Şehirde konaklamak için birçok bölgeyi seçebilirsiniz. Bize kalırsa metroya yakın bir yerde olduğu sürece şehrin herhangi bir noktasında kalabilirsiniz. Yalnızca Gamla Stan’ın biraz fazla turistik ve bu nedenle gereksiz derecede pahalı/kalabalık olabildiğini bilmenizde fayda var. İstanbul’a gelip Sultanahmet’in göbeğinde kalmak gibi düşünün.

Biz bir çılgınlık yapıp normalde yurtdışında pek gerçekleştirmediğimiz bir girişimde bulunarak Sheraton’da kaldık. Ama size tavsiye etmeli miyiz bilmiyoruz, çünkü biz aramızdan birinin kişisel sebeplerle çılgın bir promosyonu olduğu için orayı tercih ettik. Evet normalde de pek fazla hostel vs. tercih ettiğimiz söylenemez, ancak genellikle gidip “aa hadi bi Sheraton’da kalalım” demiyorduk tabi.

Her neyse, olur da siz de bir promosyona falan denk gelirseniz, otelin konumu şahane. Camınızdan Gamla Stan’a bakarak uyuyakalmak ayrıca şahane. Otel Central Station’a ve Gamla Stan’a iki adım, alt katında Stockholm’de bir kahve zinciri olan Espresso House da bulunuyor, ki bu bizim için sabahları baya altın değerindeydi.
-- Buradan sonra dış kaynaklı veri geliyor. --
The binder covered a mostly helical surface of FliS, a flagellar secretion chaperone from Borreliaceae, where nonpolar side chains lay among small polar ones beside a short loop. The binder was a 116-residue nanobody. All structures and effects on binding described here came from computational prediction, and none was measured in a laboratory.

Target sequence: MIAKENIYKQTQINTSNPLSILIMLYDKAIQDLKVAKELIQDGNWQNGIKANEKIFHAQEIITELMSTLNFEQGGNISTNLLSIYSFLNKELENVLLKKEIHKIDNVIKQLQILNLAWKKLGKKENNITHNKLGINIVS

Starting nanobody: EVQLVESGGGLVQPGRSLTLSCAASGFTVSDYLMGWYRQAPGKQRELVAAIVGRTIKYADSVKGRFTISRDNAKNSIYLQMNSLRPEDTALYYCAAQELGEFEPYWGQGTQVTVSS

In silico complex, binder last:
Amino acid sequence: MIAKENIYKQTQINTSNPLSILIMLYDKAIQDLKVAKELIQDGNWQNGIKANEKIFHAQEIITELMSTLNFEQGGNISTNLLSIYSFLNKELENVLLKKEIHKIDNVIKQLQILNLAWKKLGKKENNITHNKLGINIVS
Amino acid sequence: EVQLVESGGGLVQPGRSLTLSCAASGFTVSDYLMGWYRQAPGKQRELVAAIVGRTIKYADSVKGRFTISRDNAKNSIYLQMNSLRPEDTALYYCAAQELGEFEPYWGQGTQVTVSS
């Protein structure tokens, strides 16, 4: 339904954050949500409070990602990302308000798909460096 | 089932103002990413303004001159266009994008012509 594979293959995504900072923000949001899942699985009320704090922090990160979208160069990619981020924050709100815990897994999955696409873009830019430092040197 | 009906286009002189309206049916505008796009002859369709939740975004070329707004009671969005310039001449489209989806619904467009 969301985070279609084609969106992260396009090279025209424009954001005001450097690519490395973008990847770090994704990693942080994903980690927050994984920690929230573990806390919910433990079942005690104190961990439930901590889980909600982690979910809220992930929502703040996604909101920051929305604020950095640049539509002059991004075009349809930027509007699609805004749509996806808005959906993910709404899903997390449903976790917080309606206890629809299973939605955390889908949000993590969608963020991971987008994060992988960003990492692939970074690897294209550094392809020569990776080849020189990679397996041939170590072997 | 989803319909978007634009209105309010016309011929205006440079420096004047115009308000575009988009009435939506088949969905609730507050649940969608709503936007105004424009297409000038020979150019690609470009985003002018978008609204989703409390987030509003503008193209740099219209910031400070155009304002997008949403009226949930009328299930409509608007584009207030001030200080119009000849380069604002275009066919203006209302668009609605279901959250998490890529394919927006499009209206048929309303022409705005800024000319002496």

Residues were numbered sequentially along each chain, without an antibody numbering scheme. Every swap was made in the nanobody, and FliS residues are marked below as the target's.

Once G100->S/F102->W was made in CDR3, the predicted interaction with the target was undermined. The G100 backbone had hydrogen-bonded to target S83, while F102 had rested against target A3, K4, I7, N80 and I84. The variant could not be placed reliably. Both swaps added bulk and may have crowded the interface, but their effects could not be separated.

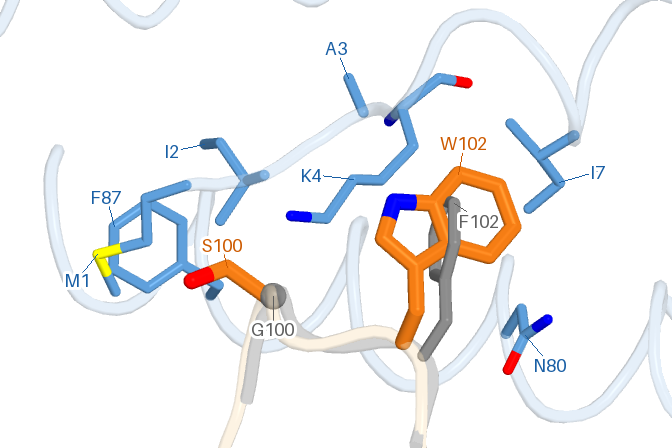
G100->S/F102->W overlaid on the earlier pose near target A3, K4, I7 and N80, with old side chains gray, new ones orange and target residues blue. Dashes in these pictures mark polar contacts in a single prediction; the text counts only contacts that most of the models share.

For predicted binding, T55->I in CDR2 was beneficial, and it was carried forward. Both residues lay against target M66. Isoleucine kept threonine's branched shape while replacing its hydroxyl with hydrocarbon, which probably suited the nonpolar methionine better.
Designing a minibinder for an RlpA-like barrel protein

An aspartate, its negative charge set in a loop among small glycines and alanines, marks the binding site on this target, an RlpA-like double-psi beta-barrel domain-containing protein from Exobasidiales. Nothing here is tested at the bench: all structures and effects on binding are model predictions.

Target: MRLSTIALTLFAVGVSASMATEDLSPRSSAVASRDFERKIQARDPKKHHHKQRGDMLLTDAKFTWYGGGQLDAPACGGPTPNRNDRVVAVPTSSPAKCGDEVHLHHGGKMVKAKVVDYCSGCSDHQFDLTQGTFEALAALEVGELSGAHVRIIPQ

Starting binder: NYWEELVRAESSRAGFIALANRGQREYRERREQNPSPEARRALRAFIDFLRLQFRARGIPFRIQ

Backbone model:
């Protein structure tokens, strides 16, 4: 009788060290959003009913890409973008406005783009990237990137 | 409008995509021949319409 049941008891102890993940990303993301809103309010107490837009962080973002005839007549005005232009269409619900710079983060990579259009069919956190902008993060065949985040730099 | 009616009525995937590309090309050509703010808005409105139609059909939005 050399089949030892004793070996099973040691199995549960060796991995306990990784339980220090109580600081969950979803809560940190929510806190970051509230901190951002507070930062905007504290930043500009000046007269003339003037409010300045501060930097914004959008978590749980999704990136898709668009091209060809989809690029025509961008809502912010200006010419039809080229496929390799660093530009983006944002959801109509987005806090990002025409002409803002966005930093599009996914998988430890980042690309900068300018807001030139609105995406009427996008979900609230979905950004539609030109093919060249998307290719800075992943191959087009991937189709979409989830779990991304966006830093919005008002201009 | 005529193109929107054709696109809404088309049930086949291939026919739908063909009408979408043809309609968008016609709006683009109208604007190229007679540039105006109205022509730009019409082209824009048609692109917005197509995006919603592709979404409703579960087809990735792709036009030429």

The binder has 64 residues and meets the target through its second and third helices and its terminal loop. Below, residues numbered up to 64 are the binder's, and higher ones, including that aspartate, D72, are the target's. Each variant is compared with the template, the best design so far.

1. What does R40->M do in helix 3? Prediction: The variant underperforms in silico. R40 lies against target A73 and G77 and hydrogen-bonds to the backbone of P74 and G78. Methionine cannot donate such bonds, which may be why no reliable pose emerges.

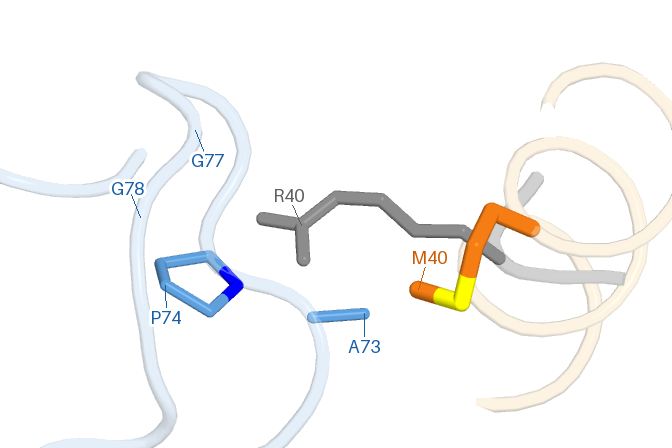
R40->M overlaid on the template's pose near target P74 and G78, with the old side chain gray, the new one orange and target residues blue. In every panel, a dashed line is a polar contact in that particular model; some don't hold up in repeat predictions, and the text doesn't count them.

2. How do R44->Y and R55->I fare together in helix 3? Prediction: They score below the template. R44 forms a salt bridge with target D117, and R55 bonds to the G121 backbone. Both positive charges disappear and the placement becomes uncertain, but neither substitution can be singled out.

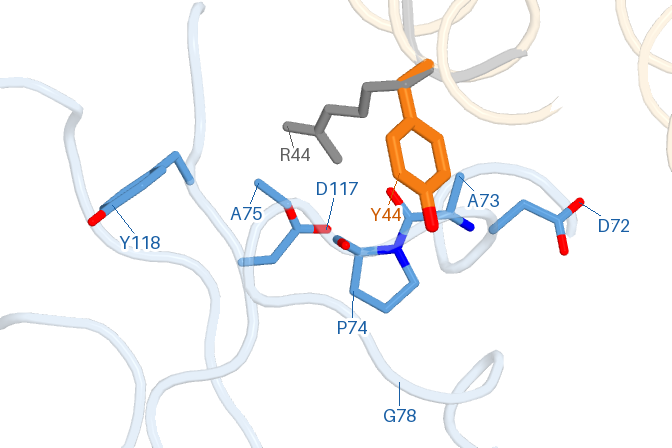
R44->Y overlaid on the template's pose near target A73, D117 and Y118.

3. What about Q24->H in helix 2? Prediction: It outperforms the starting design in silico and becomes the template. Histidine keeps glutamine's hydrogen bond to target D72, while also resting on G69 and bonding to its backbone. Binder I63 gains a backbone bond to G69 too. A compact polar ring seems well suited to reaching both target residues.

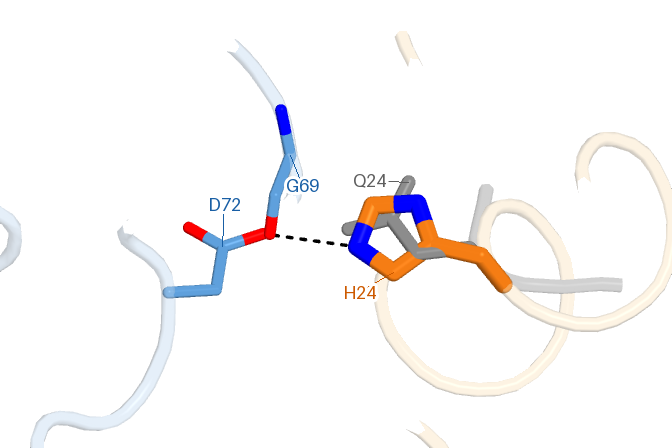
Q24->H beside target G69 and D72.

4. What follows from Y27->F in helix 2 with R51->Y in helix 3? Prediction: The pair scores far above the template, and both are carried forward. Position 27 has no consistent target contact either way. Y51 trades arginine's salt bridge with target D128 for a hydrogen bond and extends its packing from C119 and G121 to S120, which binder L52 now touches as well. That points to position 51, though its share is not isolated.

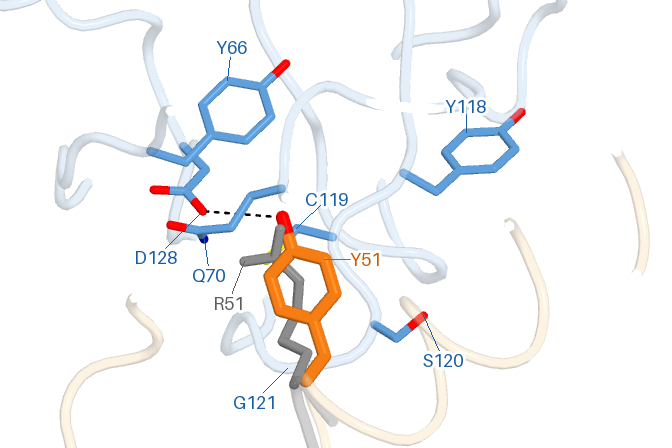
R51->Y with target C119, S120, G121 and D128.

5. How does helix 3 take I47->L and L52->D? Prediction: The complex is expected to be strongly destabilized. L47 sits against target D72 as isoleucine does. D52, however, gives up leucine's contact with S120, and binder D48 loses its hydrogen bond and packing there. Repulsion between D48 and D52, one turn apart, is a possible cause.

Fakat bir şekilde burada konaklamamış olsaydık, %99 ihtimalle Södermalm bölgesini tercih edecektik. Aşağıda daha detaylı biçimde anlatacağımız Södermalm, Gamla Stan’ın hemen aşağısında kalan ve hem her yere yakın, hem ulaşımın kolay olduğu, hem de kendi içinde şehrin en güzel bölgelerinden biri olduğundan, aslında konaklama için öncelikli olarak burayı araştırabilirsiniz.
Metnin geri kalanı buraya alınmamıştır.